Muitas vezes o cliente alega que desconhece o contrato, desconhece uma norma daquele contrato, uma cláusula daquele contrato ou um serviço do banco, mas todos esses serviços são comunicados ao cliente, seja por carta, seja por e-mail ou até noticiário mesmo. O banco usa meios de informação, mas muitas vezes o cliente acaba não entendendo ou não se interessa mesmo.
Os serviços bancários se adequaram ao consumidor ou o consumidor se adequou ao serviço?
Os serviços bancários são adequados ao consumidor, o banco visa sempre a qualidade de vida do cliente, os serviços são todos disponibilizados e feitos para atender o cliente, não importa a renda.
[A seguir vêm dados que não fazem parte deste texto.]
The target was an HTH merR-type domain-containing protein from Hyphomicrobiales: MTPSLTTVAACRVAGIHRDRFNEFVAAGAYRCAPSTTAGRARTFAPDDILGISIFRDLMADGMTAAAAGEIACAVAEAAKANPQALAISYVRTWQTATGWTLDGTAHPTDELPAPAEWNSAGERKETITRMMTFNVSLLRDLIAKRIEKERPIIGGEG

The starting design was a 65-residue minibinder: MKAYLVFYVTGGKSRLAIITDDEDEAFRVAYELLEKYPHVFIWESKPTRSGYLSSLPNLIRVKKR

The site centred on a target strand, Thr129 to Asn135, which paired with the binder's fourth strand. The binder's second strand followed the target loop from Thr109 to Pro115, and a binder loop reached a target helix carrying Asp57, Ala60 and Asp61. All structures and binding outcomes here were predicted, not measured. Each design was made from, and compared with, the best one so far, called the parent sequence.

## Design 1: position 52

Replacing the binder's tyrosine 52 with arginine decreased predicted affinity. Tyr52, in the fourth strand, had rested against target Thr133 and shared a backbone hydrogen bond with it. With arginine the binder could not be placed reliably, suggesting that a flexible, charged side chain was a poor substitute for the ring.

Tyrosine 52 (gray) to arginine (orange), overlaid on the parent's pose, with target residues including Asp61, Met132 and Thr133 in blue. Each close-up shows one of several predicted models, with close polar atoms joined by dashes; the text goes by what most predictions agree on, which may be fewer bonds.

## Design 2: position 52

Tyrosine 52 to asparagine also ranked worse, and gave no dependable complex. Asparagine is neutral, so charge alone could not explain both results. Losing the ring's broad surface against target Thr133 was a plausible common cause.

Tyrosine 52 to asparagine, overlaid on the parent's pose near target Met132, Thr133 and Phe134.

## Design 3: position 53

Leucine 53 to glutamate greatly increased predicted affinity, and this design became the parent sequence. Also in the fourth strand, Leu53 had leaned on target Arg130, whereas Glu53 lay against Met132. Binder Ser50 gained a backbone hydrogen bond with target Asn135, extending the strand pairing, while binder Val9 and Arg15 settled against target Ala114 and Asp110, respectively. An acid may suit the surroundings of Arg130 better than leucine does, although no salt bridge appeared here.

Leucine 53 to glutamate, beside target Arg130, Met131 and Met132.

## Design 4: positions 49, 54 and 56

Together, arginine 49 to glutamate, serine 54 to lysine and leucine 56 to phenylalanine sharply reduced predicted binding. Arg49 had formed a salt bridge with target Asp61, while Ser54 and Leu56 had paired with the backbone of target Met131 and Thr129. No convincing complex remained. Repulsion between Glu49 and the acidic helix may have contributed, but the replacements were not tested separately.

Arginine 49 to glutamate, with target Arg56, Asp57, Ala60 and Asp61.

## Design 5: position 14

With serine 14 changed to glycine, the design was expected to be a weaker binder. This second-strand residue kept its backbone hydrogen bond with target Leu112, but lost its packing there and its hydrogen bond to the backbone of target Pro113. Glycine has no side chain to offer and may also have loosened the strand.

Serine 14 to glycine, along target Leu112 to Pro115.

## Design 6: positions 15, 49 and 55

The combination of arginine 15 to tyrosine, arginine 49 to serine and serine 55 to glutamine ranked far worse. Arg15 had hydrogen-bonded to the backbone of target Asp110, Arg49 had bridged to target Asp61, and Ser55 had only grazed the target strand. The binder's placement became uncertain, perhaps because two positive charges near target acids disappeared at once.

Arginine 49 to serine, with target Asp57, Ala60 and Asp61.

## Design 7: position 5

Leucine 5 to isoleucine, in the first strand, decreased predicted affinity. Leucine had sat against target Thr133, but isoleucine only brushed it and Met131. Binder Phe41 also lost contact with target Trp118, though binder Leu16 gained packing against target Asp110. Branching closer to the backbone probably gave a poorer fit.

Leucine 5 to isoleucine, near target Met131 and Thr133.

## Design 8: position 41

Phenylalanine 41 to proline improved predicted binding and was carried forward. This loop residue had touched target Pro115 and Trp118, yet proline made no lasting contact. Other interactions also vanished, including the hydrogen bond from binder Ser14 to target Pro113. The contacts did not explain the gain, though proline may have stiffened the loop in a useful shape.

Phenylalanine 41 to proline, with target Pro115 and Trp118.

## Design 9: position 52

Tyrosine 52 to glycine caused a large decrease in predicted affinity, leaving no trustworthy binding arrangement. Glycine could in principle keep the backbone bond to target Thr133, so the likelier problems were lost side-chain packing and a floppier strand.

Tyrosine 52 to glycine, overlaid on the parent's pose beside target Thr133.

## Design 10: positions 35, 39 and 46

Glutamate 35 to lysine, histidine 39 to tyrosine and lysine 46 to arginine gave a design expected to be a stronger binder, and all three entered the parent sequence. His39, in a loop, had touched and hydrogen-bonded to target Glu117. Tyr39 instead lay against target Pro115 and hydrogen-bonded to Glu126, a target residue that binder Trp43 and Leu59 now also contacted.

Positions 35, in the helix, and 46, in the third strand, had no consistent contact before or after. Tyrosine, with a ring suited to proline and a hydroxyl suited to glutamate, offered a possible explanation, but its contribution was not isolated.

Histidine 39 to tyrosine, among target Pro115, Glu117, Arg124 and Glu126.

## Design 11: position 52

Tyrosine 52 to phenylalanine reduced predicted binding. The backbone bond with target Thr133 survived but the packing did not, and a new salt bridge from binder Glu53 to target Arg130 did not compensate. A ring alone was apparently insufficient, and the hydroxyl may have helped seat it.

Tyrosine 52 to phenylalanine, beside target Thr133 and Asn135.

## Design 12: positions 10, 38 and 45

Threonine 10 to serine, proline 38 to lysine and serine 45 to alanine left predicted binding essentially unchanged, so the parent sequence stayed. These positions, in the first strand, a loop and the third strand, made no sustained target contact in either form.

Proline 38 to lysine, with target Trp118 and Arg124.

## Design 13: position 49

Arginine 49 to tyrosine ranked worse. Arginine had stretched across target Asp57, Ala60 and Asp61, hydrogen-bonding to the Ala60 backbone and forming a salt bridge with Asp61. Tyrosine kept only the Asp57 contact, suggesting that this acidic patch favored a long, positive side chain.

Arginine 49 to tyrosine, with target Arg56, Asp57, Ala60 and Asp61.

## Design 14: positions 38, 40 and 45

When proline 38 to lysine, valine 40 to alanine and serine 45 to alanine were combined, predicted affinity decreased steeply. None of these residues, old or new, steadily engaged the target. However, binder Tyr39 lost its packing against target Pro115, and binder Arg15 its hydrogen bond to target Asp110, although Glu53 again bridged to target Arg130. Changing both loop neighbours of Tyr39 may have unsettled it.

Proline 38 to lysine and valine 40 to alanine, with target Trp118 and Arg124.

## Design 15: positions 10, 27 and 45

Muitos avisos, como por exemplo o e-mail, acambam sendo vistas como fraude, como o cliente deve estabelecer melhor sua comunicação?
O cliente precisa se precaver. Por exemplo em uma transação on-line, o consumidor deve saber que o computador ou dispositivo móvel que usa precisa estar seguro, ter um bom anti-vírus, não acesar em cyber’s cafés, verificar o site... As fraudes existem em todo lugar, embora os bancos sempre tentem proteger o cliente, a principal precaução deve ser feita pelo cliente pois sempre estamos sujeitos a fraudes.
O que os consumidores devem fazer para ter uma melhor relação com o banco?
Procure entender o que seu banco está te oferecendo, os créditos disponíveis, as taxas de juros existentes, digo até para tratar o banco como se fosse sua segunda casa, uma parte da sua vida financeira, entenda os parâmetros de serviço e aonde você pode usufruir desse serviço.
Hoje em dia o senhor acredita que o serviço home banking ou até o caixa automático são aproveitados como deveriam?
Não, os meios fornecidos não são aproveitados pelos clientes, a maioria tem um receio muito grande de usar esses meios alternativos, o banco ensina a melhor forma de acessar seus dados, de fazer uma transação bancária, mas as pessoas ainda tem uma resistência a esses atendimentos. Muitos não acreditam nesse atendimento, pois acham que precisam de um comprovante impresso, preferem um atendimento interpessoal, ou seja, não acreditam no serviço on-line.
Sabemos que o serviço bancário tem muito nível de segurança envolvido, mas por quê sempre temos clientes buscando justiça? Por exemplo, com conta de saque indevido.
As pessoas precisam se resguardar mais, precisam entender que uma fraude pode acontecer com ela. Ter cautela com documento pessoal, com o cartão, senhas, informação dada por telefone e acessos de sites.
Muitos clientes passam por inconveniências com a porta giratória.
A porta giratória é um paradigma que as pessoas desconhecem. Na porta giratória as pessoas se sentem amedrontadas, se sentem coagidas, com vergonha e humilhadas. A sua função é para a segurança do cliente e dos funcionários. Há casos que temos clientes que possuem proteses metálicas e não conseguem passar pela porta giratória, nesse caso, a pessoa deve se dirigir ao segurança, mostrar que utiliza uma prótese metálica e será encaminhado a uma porta alternativa. Mas temos casos que as pessoas não adotam esse procedimento e querem passar pela porta giratória.